Area of the pelvic-EUS ER and LR reflexes in chronic T8–9 SCT rats when the bladder was distended. The ER and LR were significantly enhanced 26 (P < 0.05) and 56% (P < 0.05), respectively, by 8-OH-DPAT (n = 5). WAY100635 (n = 5) significantly decreased ER and LR by 18 and 38%, respectively, after 8-OH-DPAT. *, †: P < 0.05, significantly decreased compared with records after 8-OH-DPAT.

Fig. 7

Diagram showing putative reflex pathways mediating reflex micturition and tonic and bursting EUS activity in spinal cord-intact (A) and chronic SCT T8–9 rats (B).
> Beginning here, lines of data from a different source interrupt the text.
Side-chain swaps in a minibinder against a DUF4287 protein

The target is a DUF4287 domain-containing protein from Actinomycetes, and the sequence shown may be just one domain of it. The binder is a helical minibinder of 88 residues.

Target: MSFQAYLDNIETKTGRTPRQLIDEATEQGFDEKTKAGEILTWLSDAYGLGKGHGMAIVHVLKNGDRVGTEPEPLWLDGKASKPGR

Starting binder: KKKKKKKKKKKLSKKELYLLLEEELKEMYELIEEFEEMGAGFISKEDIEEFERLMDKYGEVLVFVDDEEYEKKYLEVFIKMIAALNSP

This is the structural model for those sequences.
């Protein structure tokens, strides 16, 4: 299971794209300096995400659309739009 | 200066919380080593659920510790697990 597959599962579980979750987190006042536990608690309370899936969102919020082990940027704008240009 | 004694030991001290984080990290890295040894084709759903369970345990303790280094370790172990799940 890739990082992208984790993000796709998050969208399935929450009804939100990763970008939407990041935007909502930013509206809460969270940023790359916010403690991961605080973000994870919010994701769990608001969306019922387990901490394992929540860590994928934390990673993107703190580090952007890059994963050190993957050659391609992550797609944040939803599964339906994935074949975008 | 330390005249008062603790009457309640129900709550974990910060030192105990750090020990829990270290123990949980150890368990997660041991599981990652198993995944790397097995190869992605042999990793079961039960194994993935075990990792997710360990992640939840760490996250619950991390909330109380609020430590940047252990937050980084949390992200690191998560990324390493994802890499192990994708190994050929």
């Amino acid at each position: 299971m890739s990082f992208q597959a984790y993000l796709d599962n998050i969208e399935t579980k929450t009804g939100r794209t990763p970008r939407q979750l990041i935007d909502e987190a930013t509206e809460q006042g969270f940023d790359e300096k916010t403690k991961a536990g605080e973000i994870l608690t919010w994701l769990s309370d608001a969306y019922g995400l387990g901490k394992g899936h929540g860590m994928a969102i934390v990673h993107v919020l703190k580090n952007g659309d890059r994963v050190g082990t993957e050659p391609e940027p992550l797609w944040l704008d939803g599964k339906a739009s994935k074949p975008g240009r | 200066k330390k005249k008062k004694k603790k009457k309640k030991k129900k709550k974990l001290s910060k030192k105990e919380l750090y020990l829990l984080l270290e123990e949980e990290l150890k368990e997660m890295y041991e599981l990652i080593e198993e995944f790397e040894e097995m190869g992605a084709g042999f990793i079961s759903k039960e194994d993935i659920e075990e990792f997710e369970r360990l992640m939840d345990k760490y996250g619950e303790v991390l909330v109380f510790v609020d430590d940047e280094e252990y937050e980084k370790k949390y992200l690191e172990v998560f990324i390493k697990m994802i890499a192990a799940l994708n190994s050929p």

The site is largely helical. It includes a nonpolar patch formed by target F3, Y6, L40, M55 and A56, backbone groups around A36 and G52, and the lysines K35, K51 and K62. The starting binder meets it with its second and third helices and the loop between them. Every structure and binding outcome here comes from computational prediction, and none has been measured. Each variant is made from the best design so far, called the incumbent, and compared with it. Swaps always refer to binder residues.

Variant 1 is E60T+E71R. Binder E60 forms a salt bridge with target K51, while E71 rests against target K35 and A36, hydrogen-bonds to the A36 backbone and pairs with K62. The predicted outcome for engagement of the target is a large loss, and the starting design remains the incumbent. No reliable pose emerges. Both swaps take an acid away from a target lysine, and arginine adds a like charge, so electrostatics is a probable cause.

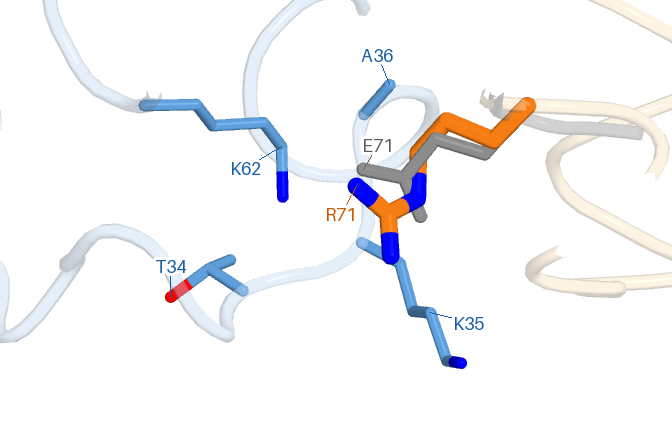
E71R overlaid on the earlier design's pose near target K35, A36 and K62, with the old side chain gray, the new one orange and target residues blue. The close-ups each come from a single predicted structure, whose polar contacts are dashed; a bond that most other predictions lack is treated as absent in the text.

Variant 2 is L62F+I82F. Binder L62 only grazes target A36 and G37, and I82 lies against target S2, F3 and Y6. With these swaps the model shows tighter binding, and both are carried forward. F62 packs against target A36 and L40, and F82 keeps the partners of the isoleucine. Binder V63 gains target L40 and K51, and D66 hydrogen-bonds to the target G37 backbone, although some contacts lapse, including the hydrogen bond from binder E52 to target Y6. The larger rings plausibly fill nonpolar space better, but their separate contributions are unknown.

A: spinobulbospinal micturition reflex pathway is shown by the solid line passing through the pontine micturition center (PMC) in the rostral brain stem. The hypothesized pathway mediating EUS bursting is shown by the dotted line also passing through the PMC. In spinal cord-intact rats, when the bladder is distended, afferent input from bladder mechanoreceptors passes via the pelvic nerve to the L6–S1 spinal cord to the spinal EUS-control center to generate tonic EUS activity and the ER. Input from the L6–S1 spinal cord passes to the PMC, which then projects to the lumbosacral micturition center to generate reflex bladder contractions and to L3–4 bursting center to generate EUS bursting. The spinal EUS bursting center provides an excitatory input to the spinal EUS-control center to initiate an excitatory outflow to the EUS. The spinal EUS-control center in the L6–S1 spinal cord consists of interneuronal and motoneuronal circuitry that regulates EUS activity. B: after SCT, descending input from the PMC to spinal centers is interrupted. This initially eliminates the micturition reflex, the LR, and EUS bursting. The ER and tonic EUS activity mediated by a spinal reflex pathway are preserved. However, in chronic SCT rats it is hypothesized that reorganization of synaptic connections in the spinal cord leads to the reemergence of the micturition reflex as well as the LR and EUS bursting. This reorganization depends on the formation of new pathways between pelvic primary afferent nerves and the L3–4 spinal EUS bursting center (dotted line) and spinal micturition center (solid line) or upregulation of pathways that exist in the spinal intact animals.